Ciudades como Comandante Luis Piedra Buena, Puerto Santa Cruz, El Chaltén y El Calafate figuran como nodos centrales de esta estrategia participativa. El objetivo primordial reside en generar oportunidades reales para los trabajadores del territorio sin comprometer la conservación del ecosistema. De hecho, las autoridades estatales destacan que este paso marca una nueva etapa en la administración de la pesca continental argentina.
Regulaciones para la temporada deportiva de 2026
El reglamento de pesca continental para el periodo 2025/2026 establece condiciones particulares para la captura del Chinook. La temporada oficial para esta especie se extiende desde el 1 de agosto hasta el 30 de noviembre de 2026. Durante este intervalo, la normativa autoriza el uso de señuelo libre y permite anzuelos triples con rebaba. El límite de extracción se fija en un ejemplar por día por pescador en las zonas habilitadas.
La zona permitida para la pesca de costa abarca desde el cruce del interconectado hasta el puente sobre la Ruta Nacional N° 3. Para el resto de las especies capturadas en estos sectores, rige la devolución obligatoria con el menor daño posible. Estas medidas técnicas buscan maximizar la presión de pesca sobre el Chinook para reducir su expansión hacia las cabeceras de la cuenca.
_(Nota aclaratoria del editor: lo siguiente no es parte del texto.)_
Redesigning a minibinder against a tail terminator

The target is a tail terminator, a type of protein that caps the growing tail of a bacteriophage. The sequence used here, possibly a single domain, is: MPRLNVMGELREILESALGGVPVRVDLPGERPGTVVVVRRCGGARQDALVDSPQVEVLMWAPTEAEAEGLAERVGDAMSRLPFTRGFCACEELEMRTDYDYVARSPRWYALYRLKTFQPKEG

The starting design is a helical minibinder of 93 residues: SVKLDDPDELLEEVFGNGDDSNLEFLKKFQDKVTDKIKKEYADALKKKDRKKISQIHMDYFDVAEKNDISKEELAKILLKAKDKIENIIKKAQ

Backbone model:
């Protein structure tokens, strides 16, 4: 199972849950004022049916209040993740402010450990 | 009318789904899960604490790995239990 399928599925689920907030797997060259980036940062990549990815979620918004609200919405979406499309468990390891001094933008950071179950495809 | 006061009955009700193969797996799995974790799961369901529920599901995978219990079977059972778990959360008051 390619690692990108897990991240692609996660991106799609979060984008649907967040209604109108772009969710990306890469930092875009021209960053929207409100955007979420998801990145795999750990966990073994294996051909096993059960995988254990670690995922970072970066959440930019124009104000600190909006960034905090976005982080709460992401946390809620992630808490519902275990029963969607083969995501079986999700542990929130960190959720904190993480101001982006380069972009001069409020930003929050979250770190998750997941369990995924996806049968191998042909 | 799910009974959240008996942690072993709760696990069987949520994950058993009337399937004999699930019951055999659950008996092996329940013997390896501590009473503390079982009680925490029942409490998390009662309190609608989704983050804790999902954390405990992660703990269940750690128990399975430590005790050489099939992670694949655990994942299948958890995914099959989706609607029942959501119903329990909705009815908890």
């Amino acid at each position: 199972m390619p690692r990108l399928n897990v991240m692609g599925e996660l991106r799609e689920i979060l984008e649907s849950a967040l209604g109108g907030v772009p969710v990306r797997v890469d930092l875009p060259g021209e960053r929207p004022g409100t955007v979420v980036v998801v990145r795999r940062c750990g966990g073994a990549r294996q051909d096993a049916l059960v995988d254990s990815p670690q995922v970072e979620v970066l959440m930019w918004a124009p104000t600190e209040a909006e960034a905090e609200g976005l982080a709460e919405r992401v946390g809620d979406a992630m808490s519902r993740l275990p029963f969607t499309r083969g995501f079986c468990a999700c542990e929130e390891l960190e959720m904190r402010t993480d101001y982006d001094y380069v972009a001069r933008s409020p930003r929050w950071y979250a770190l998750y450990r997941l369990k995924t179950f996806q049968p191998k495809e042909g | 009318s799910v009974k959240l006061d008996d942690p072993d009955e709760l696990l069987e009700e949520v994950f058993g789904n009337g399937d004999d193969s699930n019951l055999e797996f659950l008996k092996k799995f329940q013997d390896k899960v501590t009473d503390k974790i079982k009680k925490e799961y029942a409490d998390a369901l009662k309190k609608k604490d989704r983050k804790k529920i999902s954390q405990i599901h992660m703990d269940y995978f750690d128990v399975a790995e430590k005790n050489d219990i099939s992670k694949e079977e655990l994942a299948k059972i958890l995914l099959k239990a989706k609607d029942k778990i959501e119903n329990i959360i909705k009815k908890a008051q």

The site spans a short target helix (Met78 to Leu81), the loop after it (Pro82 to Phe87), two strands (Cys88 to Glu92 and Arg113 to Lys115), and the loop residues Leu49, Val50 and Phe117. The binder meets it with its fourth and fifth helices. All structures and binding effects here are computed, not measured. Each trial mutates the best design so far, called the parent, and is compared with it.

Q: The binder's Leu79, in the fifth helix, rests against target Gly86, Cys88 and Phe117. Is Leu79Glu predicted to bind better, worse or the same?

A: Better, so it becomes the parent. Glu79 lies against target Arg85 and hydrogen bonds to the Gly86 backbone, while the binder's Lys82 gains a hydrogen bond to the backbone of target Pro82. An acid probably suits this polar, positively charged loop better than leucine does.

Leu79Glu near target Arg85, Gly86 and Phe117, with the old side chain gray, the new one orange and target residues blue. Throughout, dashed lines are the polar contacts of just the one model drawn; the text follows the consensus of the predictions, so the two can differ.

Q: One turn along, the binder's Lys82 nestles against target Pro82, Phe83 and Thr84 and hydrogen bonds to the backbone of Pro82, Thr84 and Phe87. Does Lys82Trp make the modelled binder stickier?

Impacto socioeconómico y gobernanza fluvial
El aprovechamiento productivo del Chinook representa un motor potencial para el turismo pesquero en la Patagonia austral. Eventos como el festival del salmón en Piedra Buena demuestran el valor comercial y recreativo de este pez de gran porte. La ley de 2025 fomenta la creación de políticas públicas sostenibles mediante la integración de pescadores deportivos bajo un sistema transparente.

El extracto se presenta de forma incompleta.